Here in the Philippines, Holy Week is a big deal. In parts of the country (don’t ask me where), they still reenact the Passion and Death of Christ. Everywhere else, it’s just strict observance of the holy days by going to mass, attending the Stations of the Cross, participating in a reenactment of the Washing of the Feet, and/or walking on your knees down the aisle of the church to kiss the crucified image of Christ on Good Friday.
Let me just say that for as long as I can remember, I’ve disliked following the rituals. When I was young I didn’t understand what these rituals were for even though I went to Catholic school, and now that I do, I still don’t like them. They’re very tedious and boring and done in the heat of summer which makes everything seem more drawn out than it actually is.

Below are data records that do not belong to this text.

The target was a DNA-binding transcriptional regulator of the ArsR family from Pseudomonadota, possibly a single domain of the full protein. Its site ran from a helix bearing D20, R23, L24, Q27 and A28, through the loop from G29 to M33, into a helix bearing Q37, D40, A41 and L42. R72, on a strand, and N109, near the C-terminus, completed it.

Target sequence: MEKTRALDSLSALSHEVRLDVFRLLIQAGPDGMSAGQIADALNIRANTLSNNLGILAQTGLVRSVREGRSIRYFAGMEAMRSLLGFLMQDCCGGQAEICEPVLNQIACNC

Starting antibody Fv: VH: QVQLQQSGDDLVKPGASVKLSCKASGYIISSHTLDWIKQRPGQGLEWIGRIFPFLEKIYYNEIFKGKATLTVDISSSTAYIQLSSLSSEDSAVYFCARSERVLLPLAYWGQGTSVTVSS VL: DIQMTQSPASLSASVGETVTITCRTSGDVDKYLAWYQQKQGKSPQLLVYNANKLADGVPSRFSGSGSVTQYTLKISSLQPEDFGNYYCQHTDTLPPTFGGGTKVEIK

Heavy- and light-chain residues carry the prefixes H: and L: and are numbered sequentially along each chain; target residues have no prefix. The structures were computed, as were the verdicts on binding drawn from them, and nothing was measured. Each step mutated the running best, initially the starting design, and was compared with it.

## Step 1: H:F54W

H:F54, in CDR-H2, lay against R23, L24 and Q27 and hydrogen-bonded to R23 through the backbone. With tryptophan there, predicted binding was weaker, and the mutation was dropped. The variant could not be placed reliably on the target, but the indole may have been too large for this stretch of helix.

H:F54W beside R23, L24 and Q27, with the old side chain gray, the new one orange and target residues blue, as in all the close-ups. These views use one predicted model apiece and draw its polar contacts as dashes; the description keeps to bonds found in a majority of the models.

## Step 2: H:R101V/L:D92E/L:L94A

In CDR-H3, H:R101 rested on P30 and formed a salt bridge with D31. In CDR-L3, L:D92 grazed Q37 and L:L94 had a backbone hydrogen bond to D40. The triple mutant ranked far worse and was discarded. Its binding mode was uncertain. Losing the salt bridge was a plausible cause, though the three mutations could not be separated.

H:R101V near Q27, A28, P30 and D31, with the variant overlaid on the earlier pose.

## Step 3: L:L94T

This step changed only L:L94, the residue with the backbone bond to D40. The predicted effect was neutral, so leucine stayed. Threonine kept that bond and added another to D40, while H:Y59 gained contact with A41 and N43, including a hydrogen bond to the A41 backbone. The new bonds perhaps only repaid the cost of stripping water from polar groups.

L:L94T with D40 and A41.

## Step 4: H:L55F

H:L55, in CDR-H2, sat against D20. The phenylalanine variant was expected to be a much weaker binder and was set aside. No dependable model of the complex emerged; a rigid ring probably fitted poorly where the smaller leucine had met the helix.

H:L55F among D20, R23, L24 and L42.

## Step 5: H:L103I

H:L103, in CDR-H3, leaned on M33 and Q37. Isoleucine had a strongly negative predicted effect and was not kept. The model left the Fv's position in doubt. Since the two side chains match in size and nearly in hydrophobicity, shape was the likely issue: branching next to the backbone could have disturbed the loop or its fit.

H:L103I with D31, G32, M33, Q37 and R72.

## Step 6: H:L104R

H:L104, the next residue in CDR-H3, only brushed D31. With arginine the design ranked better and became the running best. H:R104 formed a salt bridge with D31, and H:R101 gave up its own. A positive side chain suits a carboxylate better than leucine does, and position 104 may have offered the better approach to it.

But there is something to be said about all these rituals and why people find it sacrilegious to skip them. These remind you of your humanity, that–at the very least–you come to pay respect to the one human (never mind that He was God at the same time) who actually willingly CHOSE to go through these painful events because of His great love for us.
I don’t know what other religions think of this important week for Catholics, and I know I haven’t been the most devout, but I believe that if none of these things were true, if Jesus didn’t exist, if the Bible is just fiction, you cannot discount the fact that if an ordinary human were asked to go through these trials and tribulations voluntarily that person would say NO.
Holy Week is a time to reflect on one’s humanity, on one’s weakness, and on how one can be better. I don’t like attending any of these Holy Week events, true, but I attend them (well, the Good Friday ones, especially) because I need reminding that I am a finite and weak being who would choose not to go through all that pain and suffering. Does this mean I am limiting myself? No, it just means I am reminding myself to be humble and think of other people first.